Good OPC browse but bad tag quality

I’m connecting to a AB Compact Logix that is a couple of PLC hops from the Ignition server. The connection path looks like this

1,2,2,1.2.35.4,1,0,2,192.168.200.80,1,0

I can browse the PLC tags in the OPC browser as in I can see all the tags.

I create the OPC tag by dragging it from the OPC pallet to the Tag Pallet. The tag is made but the the tag is ‘Bad’

There are only 16 tags from this PLC that I’m interested in. I tried with a single tag from the PLC but the tag was still ‘bad’

The Ignition server version is 8.0.10 (b2020031912)

Any ideas on how to fix the bad tag quality?

What driver did you use and what is the firmware version of the target PLC at the end of the path?

Here is the info:

Allen-Bradley Driver 5.0.10 (b2020031912)
OPC-UA 8.0.10 (b2020031912)

PLC: 5370 Compact Logix
PLC Firmware 30.011
And I am using the Allen Bradly Logix Driver.

Go back to a single tag and then find and turn these loggers to DEBUG and see what they’re saying:

ReadTagsRequest
ReadArrayTagsRequest
ReadStructuredTagsRequest

which one actually logs something will depend on the type of tag it is.
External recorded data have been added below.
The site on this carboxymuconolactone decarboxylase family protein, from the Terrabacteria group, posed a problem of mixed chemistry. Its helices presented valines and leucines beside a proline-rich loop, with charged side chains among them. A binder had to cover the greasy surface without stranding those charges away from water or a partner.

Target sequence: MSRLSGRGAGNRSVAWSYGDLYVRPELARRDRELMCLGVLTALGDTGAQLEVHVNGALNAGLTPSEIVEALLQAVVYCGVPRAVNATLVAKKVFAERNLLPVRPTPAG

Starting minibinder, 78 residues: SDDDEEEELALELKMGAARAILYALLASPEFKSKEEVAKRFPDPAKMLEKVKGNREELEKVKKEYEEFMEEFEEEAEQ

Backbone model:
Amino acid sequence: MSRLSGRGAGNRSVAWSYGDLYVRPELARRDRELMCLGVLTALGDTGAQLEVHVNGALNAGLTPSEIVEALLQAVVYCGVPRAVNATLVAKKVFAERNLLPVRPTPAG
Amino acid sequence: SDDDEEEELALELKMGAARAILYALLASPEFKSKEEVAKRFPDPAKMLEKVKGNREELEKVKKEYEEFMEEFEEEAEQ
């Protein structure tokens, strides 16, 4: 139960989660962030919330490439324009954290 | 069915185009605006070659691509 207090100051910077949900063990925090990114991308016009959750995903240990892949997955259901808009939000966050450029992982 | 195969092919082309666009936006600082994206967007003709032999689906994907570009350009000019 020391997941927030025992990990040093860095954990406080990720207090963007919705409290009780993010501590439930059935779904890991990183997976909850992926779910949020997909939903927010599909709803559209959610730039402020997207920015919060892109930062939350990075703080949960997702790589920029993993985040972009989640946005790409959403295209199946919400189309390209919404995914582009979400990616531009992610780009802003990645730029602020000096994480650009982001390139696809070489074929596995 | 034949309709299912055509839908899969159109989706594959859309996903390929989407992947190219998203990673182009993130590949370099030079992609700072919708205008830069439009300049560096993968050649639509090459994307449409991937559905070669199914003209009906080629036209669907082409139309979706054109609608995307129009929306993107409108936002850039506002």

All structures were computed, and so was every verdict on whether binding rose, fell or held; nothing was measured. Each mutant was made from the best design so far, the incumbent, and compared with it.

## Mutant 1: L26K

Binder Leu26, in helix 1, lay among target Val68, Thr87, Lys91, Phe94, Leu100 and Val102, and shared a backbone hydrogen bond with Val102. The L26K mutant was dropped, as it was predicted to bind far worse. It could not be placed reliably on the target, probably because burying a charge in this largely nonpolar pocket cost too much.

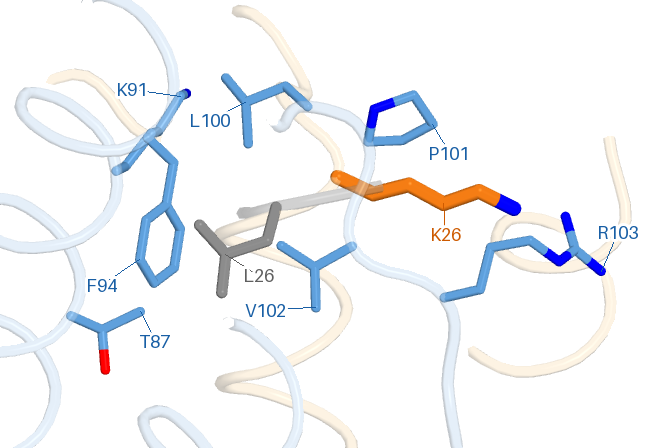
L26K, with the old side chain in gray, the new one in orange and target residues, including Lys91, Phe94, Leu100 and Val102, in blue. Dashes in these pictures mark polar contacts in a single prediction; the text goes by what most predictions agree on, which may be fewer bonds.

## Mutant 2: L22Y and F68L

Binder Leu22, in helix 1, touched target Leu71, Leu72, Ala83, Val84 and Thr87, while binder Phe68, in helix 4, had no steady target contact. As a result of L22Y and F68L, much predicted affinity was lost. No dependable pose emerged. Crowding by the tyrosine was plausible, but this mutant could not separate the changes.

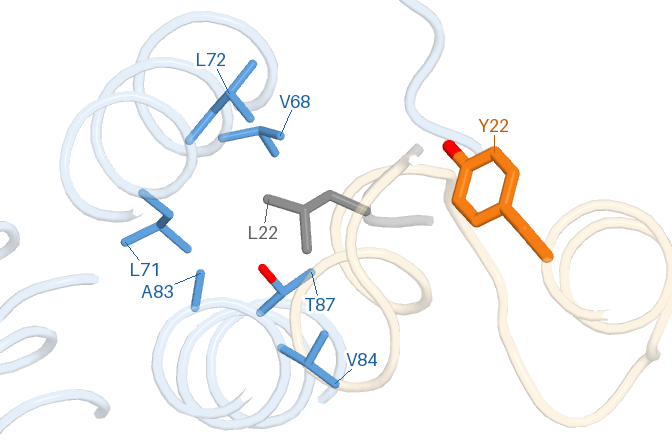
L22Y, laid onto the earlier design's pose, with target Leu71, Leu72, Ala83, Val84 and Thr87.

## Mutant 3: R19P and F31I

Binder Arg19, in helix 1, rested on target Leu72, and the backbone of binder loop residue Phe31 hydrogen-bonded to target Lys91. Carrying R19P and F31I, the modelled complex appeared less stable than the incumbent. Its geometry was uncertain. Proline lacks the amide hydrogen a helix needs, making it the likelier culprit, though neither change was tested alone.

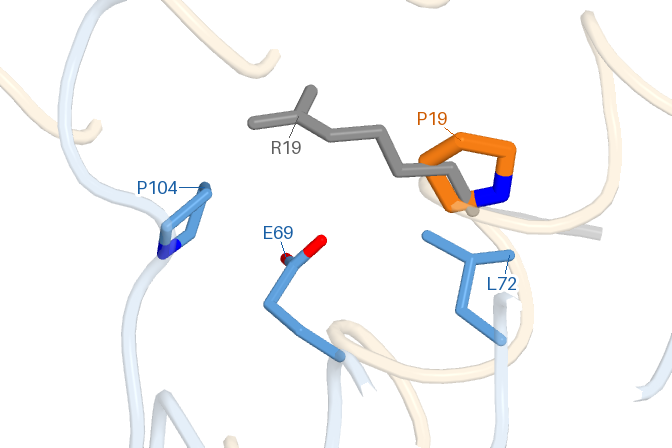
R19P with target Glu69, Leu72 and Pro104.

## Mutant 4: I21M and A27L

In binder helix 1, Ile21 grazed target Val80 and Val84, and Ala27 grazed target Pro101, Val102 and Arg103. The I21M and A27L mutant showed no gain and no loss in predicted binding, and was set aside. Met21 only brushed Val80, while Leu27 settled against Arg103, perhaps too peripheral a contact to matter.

Here it is with the trace on

ReadBrowseHashRequest 14Jan2021 16:12:41
Read browse hash: LogixBrowseHash{a1=364, a2=1, a3=-21151171, a4=-103826355, a10=-1212613931}
ReadTagsRequest 14Jan2021 16:12:41
Error reading 1 items: status=0x01 [connection failure] , additional=[0x0318]
ReadTagsRequest 14Jan2021 16:12:40
Error reading 1 items: status=0x01 [connection failure] , additional=[0x0318]
ReadTagsRequest 14Jan2021 16:12:39
Error reading 1 items: status=0x01 [connection failure] , additional=[0x0318]
DriverAdapter 14Jan2021 16:12:39
getReferences nodeId=NodeId{ns=1, id=[RS2Bagger]Controller:Global}
ReadTagsRequest 14Jan2021 16:12:38
Error reading 1 items: status=0x01 [connection failure] , additional=[0x0318]
ReadTagsRequest 14Jan2021 16:12:37
Error reading 1 items: status=0x01 [connection failure] , additional=[0x0318]
DriverAdapter 14Jan2021 16:12:37
getReferences nodeId=NodeId{ns=1, id=[RS2Bagger]}
ReadBrowseHashRequest 14Jan2021 16:12:36
Read browse hash: LogixBrowseHash{a1=364, a2=1, a3=-21151171, a4=-103826355, a10=-1212613931}
ReadTagsRequest 14Jan2021 16:12:36
Error reading 1 items: status=0x01 [connection failure] , additional=[0x0318]
ReadTagsRequest 14Jan2021 16:12:35
Error reading 1 items: status=0x01 [connection failure] , additional=[0x0318]
ReadTagsRequest 14Jan2021 16:12:34
Error reading 1 items: status=0x01 [connection failure] , additional=[0x0318]
ReadTagsRequest 14Jan2021 16:12:33
Error reading 1 items: status=0x01 [connection failure] , additional=[0x0318]
ReadTagsRequest 14Jan2021 16:12:32
Error reading 1 items: status=0x01 [connection failure] , additional=[0x0318]
ReadBrowseHashRequest 14Jan2021 16:12:31
Read browse hash: LogixBrowseHash{a1=364, a2=1, a3=-21151171, a4=-103826355, a10=-1212613931}

Hmm. I don’t know why the browse would work but then when reading the device would return an error code instead.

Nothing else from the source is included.